Following the money, the focus should be on provider fraud, not demonizing individual recipients of benefits.

“We shouldn’t ignore eligibility fraud,” Attorney General Janet Mills said last year. “We shouldn’t ignore recipient fraud; we shouldn’t ignore any allegations that somebody is getting state or federal benefits who isn’t really eligible for them, but the big fish are the corporations, the major pharmaceutical companies and the providers that have been ripping off the state Medicaid program for years to the tune of millions of dollars.”

She is absolutely right. Talking about curbing welfare fraud by limiting what people can buy with food stamps or pledging to drug test welfare recipients may make people feel that a big problem is being tackled, but it isn’t. To be fair, the state is investigating fraud by providers and negotiating settlements to recoup state and federal money, but this isn’t where politicians are focusing their attention or rhetoric.

Even within TANF, errors by those administering state programs are far more common than beneficiaries trying to rip off the system.
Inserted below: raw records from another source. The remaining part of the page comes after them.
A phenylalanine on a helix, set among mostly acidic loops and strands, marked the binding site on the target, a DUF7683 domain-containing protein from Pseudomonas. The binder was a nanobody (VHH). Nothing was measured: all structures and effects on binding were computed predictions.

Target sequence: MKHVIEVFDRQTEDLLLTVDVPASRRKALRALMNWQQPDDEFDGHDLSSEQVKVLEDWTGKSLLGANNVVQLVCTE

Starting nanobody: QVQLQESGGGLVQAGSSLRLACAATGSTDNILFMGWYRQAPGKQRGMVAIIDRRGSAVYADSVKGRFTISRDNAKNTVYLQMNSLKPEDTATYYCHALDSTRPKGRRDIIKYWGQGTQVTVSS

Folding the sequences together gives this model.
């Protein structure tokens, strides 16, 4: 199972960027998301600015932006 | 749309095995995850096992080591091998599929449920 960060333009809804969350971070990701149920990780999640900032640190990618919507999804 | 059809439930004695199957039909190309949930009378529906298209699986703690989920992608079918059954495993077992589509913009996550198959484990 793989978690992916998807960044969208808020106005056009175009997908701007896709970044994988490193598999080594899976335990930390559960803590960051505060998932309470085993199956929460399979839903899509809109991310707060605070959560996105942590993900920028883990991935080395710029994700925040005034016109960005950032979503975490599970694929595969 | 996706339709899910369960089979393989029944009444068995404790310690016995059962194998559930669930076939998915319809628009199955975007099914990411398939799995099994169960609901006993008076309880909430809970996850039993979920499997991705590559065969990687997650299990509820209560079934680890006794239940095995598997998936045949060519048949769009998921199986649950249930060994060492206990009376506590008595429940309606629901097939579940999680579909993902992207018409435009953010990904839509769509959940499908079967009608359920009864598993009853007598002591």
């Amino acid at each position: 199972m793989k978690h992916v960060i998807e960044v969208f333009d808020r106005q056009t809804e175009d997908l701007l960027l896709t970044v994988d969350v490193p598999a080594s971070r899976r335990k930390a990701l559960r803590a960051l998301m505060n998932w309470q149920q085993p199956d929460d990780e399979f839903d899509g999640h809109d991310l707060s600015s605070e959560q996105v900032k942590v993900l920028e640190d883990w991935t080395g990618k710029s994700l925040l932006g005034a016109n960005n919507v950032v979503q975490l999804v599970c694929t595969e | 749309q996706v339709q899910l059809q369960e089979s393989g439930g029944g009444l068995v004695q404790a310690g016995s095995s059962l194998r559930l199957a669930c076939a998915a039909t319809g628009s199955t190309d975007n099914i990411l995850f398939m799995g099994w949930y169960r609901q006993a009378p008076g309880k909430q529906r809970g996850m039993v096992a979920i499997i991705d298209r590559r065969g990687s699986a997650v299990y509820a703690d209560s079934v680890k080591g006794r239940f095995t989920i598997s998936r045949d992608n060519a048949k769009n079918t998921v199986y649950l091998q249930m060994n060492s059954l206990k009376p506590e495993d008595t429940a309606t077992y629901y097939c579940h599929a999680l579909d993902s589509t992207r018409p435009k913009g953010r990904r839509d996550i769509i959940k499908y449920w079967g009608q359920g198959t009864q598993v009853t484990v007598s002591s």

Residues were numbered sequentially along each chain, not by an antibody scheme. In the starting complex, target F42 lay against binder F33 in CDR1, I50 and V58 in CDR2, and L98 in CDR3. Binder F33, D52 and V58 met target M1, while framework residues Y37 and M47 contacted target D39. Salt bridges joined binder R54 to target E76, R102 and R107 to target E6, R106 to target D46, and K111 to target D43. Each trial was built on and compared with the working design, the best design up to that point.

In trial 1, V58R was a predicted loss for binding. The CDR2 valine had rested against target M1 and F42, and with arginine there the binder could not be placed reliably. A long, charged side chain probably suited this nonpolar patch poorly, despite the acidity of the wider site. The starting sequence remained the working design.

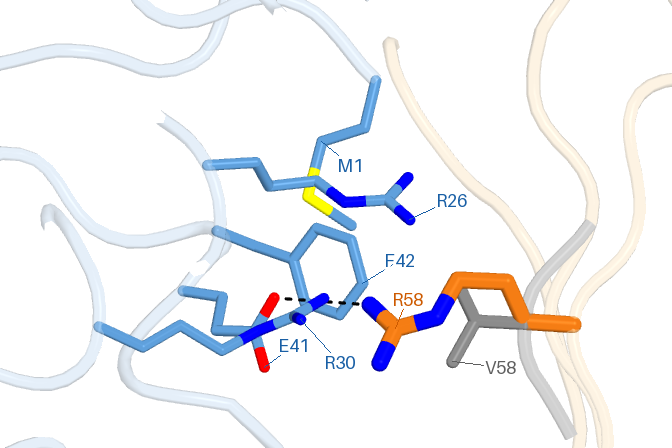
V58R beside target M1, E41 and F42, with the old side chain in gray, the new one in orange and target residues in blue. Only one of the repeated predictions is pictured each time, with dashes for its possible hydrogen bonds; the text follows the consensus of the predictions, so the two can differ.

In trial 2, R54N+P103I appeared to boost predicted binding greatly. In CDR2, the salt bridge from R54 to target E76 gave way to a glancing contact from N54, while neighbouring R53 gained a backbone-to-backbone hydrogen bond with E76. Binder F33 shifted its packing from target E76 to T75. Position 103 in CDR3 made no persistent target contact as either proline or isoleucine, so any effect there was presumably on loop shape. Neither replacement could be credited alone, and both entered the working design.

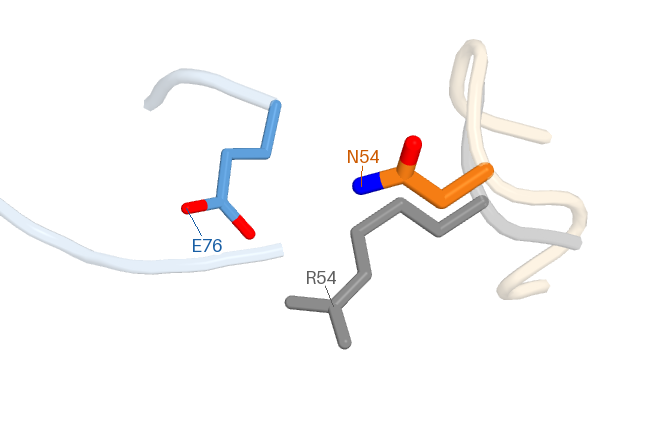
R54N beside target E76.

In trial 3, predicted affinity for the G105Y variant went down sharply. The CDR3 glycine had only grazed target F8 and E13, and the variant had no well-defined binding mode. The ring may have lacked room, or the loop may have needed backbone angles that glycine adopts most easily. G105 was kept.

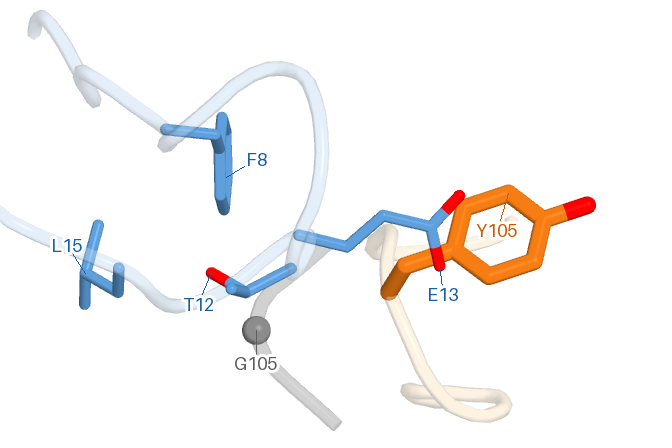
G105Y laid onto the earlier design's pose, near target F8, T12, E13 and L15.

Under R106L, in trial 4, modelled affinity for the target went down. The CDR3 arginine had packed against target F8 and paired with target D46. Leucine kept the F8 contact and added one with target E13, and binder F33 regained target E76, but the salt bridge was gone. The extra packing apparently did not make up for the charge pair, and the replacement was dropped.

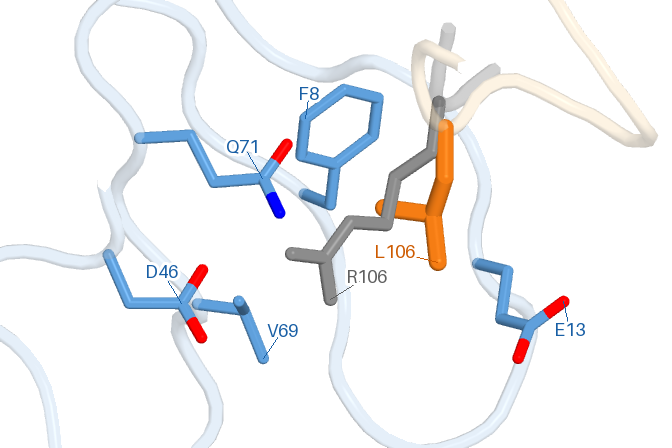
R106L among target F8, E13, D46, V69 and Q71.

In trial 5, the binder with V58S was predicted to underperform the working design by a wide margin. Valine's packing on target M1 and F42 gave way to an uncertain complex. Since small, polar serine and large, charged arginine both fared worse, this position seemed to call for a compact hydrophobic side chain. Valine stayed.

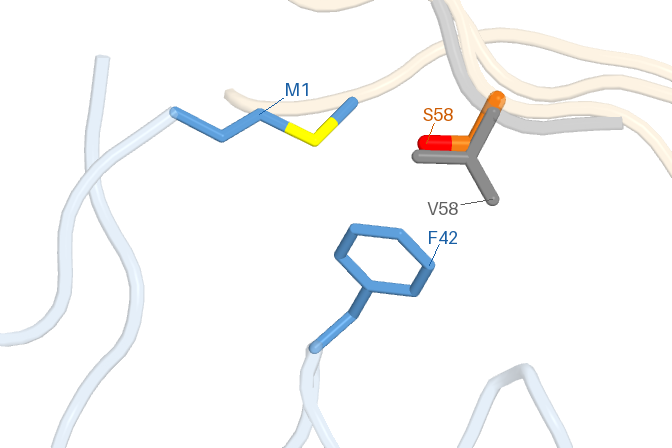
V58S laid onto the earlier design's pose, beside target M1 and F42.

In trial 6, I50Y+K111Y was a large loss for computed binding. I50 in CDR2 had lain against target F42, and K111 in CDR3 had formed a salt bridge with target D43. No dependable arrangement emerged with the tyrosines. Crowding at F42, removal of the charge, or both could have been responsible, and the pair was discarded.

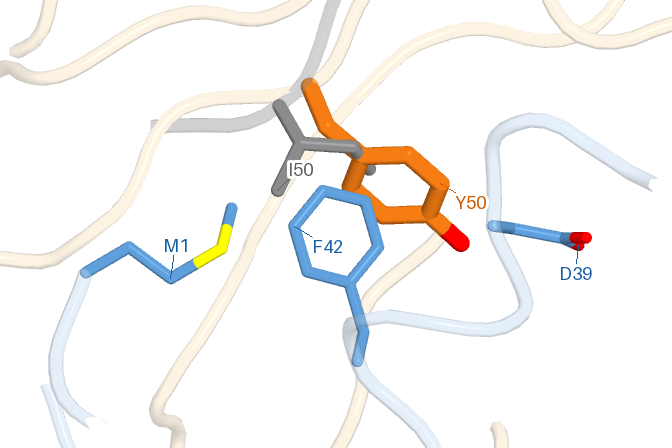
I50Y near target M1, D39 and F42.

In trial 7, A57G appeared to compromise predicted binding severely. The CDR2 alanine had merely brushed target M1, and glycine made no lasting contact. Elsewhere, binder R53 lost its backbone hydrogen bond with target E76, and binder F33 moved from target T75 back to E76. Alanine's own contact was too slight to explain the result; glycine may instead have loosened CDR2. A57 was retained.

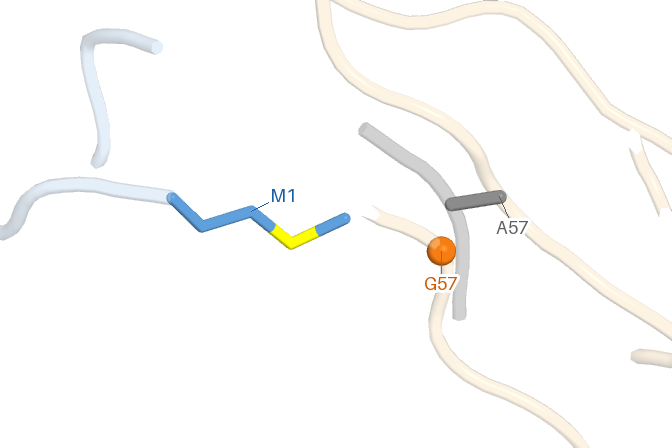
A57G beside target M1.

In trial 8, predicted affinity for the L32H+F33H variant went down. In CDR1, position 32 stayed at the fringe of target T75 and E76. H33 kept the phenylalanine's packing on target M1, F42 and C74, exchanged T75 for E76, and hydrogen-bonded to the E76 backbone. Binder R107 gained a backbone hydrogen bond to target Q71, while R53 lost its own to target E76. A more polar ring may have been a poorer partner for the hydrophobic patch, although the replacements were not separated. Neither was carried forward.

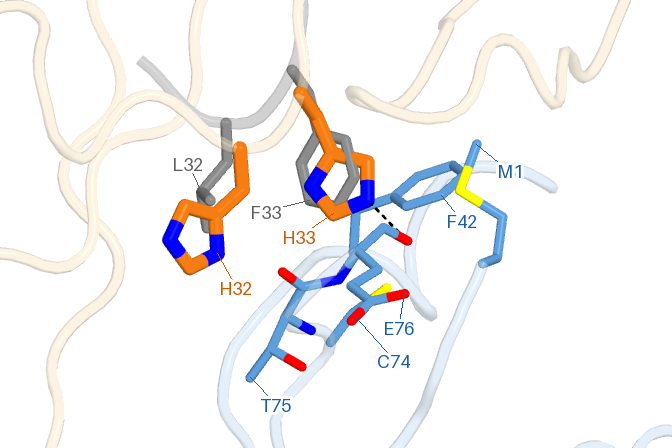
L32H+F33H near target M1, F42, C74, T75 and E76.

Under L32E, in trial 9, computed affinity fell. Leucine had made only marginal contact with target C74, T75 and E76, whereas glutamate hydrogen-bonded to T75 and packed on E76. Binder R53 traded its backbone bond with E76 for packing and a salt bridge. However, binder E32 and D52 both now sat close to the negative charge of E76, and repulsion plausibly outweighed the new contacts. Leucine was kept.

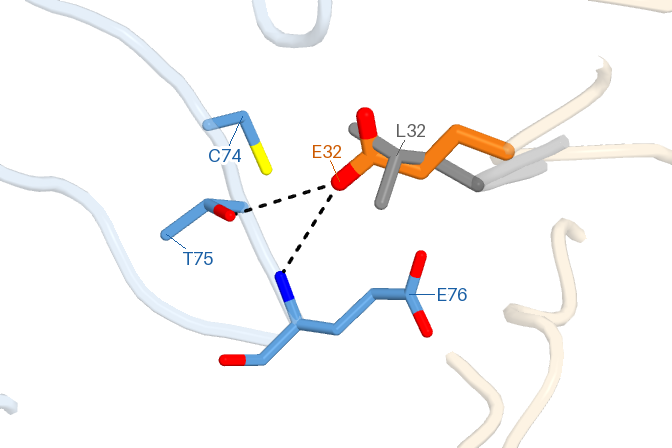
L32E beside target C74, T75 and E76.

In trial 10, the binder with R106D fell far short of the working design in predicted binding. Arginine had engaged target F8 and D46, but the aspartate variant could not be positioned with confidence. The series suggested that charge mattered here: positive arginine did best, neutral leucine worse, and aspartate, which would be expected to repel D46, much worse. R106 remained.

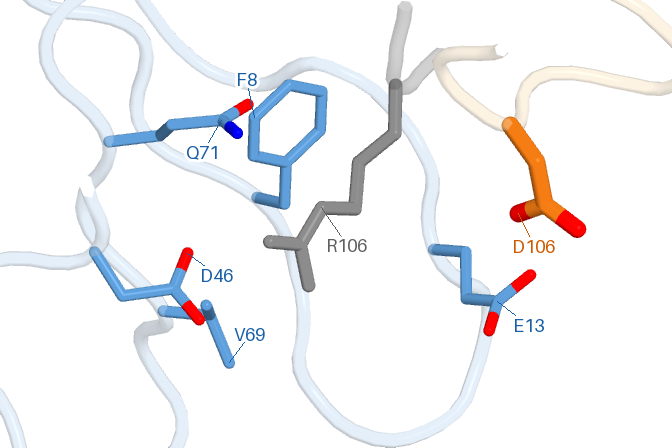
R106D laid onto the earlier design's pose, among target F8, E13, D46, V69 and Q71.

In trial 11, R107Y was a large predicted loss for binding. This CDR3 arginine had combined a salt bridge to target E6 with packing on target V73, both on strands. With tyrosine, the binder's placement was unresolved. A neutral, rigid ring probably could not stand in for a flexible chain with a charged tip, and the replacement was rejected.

A 2010 report by the conservative Cato Institute reported: “Audits of TANF spending by the Health and Human Services’ Inspector General have found huge levels of ‘improper payments,’ meaning errors, abuse, and fraud.” But a reading of the audits shows that the primary problem is clerical errors, not beneficiary fraud. A 2007 audit of the New York state TANF program found high rates of errors in assessing eligibility. From July to December 2005, the state made nearly $47 million in improper payments. This is incompetence on the part of the state, not fraud by welfare recipients.

The Health and Human Services Committee last week voted against the drug-testing bill. The full Legislature should do the same. Then, lawmakers can turn their attention to real problems, like crafting a state budget for the next two years.